Gut microbiota and diet play a pivotal role in the production of bioactive metabolites. In this context, I have designed hypothesis-driven analysis, combining a set of smart approaches that have unique properties, without the inherent shortcomings of the traditional methods, to tackle the challenges associated with GMMs and the prevention of CRC. This strategy is of paramount importance not only to broaden our knowledge of these small molecules produced by the gut microbiota but also to design new preventive actions that will help us to counteract CRC. In this frame, TRIANGLE has opened new horizons, leading to determine how the GMMs affect the distribution of cell types and metabolome changes in human intestinal organoids. The outcome of this project has significantly extended our knowledge of GMMs, and in the long term, will allow personalized nutrition/medicine to be employed for the prevention of CRC. In the future, I believe that this research line will substantially decrease associated healthcare costs and mitigate health risks by implementing nutritional recommendations and promoting precision pre- and pro-biotics.
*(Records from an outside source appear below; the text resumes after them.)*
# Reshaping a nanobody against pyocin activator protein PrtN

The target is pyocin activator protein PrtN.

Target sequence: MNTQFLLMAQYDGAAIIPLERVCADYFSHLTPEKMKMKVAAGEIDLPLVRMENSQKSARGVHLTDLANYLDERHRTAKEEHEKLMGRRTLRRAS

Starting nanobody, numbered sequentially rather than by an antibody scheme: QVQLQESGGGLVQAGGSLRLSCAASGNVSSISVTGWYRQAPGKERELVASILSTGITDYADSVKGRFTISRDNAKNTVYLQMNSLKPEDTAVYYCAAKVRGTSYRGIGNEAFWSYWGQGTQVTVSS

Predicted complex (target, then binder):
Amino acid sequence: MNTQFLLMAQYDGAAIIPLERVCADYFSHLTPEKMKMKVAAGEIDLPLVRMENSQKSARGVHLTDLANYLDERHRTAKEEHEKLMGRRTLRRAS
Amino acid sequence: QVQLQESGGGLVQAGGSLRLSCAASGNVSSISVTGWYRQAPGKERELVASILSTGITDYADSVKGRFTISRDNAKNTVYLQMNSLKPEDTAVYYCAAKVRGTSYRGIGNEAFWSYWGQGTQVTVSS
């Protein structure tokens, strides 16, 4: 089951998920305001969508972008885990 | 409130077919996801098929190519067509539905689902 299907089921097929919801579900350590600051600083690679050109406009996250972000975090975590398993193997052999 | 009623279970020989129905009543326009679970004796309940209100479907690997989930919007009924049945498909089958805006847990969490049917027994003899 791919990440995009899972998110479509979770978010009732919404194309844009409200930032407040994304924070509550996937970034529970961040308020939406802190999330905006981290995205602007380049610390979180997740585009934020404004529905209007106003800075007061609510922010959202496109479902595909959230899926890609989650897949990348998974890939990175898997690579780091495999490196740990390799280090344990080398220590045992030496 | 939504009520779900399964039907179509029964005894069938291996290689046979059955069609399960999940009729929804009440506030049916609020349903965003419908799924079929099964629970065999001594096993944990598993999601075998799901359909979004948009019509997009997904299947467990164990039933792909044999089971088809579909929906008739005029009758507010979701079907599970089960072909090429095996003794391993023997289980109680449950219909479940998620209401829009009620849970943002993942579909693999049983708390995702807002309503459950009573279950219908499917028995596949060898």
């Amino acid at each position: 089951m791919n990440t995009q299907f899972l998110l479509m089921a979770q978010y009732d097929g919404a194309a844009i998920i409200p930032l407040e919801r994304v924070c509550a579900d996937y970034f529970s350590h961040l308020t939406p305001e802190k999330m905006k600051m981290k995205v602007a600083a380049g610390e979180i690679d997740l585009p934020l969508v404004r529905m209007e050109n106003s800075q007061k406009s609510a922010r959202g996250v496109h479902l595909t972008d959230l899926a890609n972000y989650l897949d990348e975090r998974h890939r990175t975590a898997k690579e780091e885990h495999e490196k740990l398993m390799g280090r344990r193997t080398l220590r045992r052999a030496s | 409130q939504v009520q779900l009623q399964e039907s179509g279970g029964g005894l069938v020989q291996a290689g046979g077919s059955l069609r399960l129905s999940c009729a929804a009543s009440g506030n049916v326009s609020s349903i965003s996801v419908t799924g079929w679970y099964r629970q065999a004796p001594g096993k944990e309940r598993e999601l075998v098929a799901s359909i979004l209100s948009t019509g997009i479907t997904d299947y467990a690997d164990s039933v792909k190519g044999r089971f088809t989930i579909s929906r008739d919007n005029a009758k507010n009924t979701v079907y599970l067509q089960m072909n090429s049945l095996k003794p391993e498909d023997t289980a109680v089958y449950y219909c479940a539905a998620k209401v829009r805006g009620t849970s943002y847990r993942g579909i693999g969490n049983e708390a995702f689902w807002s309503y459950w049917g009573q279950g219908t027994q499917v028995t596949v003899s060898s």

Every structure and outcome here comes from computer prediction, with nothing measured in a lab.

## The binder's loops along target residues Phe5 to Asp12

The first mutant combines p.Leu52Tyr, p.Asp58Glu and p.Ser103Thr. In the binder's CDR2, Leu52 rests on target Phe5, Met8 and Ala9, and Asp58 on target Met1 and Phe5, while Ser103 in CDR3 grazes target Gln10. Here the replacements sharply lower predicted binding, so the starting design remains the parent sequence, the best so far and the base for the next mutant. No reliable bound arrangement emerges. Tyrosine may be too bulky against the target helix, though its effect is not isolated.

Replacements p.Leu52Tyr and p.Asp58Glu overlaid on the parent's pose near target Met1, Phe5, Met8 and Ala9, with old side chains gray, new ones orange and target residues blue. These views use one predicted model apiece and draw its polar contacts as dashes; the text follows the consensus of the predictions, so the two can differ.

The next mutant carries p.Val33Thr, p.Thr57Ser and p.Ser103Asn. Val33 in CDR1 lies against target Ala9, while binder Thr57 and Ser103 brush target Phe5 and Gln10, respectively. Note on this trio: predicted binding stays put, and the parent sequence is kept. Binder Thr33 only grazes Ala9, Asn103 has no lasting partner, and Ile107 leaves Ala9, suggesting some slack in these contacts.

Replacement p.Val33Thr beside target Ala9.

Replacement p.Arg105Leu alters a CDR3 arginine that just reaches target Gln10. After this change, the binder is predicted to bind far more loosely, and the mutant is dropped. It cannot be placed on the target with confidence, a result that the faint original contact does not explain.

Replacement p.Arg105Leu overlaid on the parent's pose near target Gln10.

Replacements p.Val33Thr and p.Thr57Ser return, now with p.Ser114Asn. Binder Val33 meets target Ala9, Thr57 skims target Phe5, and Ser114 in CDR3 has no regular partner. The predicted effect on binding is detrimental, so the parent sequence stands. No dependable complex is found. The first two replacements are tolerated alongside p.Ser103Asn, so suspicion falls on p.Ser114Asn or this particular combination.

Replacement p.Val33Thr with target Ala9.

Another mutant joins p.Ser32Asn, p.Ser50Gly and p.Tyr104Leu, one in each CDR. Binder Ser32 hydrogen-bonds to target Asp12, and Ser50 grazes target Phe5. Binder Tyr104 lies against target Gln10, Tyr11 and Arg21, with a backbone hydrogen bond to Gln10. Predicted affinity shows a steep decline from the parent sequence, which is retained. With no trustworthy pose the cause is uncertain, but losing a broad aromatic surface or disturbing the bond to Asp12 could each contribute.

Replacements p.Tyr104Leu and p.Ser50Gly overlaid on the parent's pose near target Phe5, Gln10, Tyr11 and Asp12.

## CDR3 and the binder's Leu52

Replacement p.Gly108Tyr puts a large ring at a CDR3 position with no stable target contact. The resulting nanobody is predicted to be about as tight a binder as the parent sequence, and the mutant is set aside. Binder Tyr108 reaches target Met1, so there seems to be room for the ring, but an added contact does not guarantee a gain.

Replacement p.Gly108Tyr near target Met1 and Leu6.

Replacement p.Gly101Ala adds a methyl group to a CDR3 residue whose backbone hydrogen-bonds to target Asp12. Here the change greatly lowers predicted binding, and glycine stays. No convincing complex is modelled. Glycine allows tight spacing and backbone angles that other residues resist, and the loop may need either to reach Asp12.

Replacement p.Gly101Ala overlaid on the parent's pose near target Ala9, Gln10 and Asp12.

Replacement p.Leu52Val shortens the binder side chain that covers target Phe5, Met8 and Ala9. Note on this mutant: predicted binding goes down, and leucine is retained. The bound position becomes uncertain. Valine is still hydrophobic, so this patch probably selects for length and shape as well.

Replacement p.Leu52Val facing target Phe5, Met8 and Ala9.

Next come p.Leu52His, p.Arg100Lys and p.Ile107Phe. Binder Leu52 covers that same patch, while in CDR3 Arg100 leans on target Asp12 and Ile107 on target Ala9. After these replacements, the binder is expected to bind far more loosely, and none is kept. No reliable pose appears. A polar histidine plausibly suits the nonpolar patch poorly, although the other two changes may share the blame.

TRIANGLE has concerned the fields of personalized nutrition/medicine, gut microbiota, and biochemistry, by bringing to light GMMs that (i) directly inhibit proliferation and promote apoptosis of CRC cells, and (ii) can stimulate the gut epithelium to improve gut health. Bridging these three separate fields have been the main general achievement of this project. This project will have a significant impact on the research of many biologists, nutritionists, (bio)chemists and microbiologists, who will be able to study personalized nutrition and medicine better. For the metabolomics community, TRIANGLE has provided a metabolomics workflow. The nutrimetabolomics community will benefit in terms of a full understanding of the role of GMMs in the prevention of CRC, which may lead to hypotheses regarding host-microbiome interaction and pro- and pre-biotic intervention studies.